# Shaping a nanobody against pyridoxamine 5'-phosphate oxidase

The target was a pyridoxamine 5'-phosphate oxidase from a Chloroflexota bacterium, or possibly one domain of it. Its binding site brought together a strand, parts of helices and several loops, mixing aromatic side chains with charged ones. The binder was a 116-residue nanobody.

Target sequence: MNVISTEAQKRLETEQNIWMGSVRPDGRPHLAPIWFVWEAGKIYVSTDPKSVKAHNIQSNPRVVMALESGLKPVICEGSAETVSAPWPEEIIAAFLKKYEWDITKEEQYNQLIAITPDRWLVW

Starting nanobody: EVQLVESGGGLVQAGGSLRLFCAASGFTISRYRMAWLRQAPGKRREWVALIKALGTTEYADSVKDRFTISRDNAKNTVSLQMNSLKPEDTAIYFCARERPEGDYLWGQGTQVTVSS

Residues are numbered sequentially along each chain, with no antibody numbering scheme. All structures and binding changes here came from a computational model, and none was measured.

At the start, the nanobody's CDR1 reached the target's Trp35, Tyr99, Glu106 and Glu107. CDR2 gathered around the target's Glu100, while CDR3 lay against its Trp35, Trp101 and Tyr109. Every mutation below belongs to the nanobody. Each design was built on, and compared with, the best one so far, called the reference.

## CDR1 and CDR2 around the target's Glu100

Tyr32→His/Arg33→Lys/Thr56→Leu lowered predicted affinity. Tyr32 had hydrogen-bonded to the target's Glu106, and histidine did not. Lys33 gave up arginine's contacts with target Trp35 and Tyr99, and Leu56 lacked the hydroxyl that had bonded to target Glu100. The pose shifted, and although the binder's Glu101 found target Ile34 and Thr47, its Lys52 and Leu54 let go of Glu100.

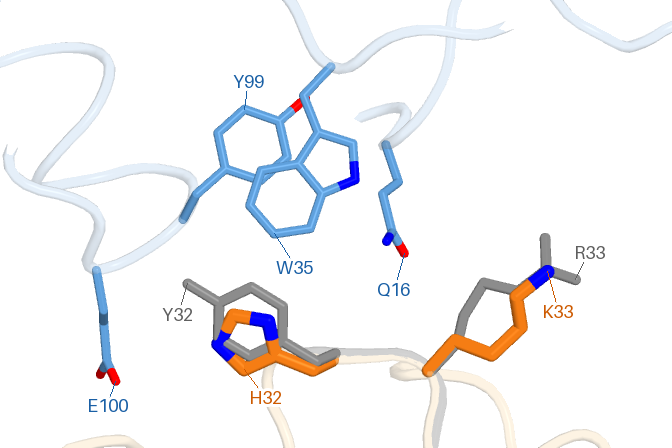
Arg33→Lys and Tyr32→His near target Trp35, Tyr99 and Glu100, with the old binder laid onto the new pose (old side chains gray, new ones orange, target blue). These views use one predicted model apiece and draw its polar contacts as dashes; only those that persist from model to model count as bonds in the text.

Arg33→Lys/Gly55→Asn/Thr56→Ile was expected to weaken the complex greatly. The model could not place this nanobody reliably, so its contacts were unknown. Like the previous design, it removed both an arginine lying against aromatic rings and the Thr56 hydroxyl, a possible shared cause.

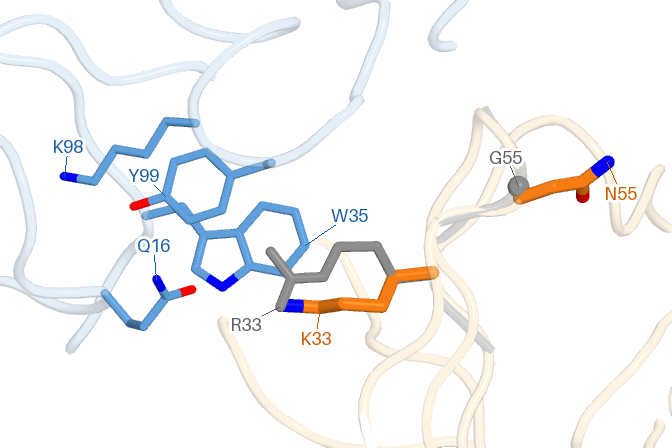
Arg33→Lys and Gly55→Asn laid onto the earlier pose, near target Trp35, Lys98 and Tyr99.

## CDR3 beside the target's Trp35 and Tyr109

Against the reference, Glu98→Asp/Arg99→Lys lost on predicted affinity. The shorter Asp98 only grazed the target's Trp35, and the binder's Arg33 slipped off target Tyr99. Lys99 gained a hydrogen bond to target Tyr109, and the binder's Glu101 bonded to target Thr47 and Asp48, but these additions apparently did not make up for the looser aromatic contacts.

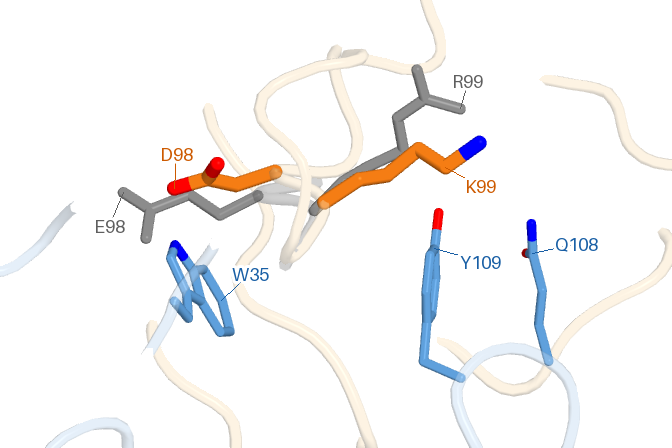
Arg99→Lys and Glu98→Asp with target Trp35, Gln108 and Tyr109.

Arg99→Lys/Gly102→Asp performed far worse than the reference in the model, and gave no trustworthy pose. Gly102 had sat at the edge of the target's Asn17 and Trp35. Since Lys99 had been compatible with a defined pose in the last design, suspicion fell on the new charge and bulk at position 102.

-=-=-=-=-

Which lines run from the one holding "Arg33→Lys and Gly55→Asn" through the one holding "## CDR3 beside the target's Trp35 and Tyr109" in the records above? Repeat them exactly, both included, and nothing more.

RESULT FOR THIS TASK »
Arg33→Lys and Gly55→Asn laid onto the earlier pose, near target Trp35, Lys98 and Tyr99.

## CDR3 beside the target's Trp35 and Tyr109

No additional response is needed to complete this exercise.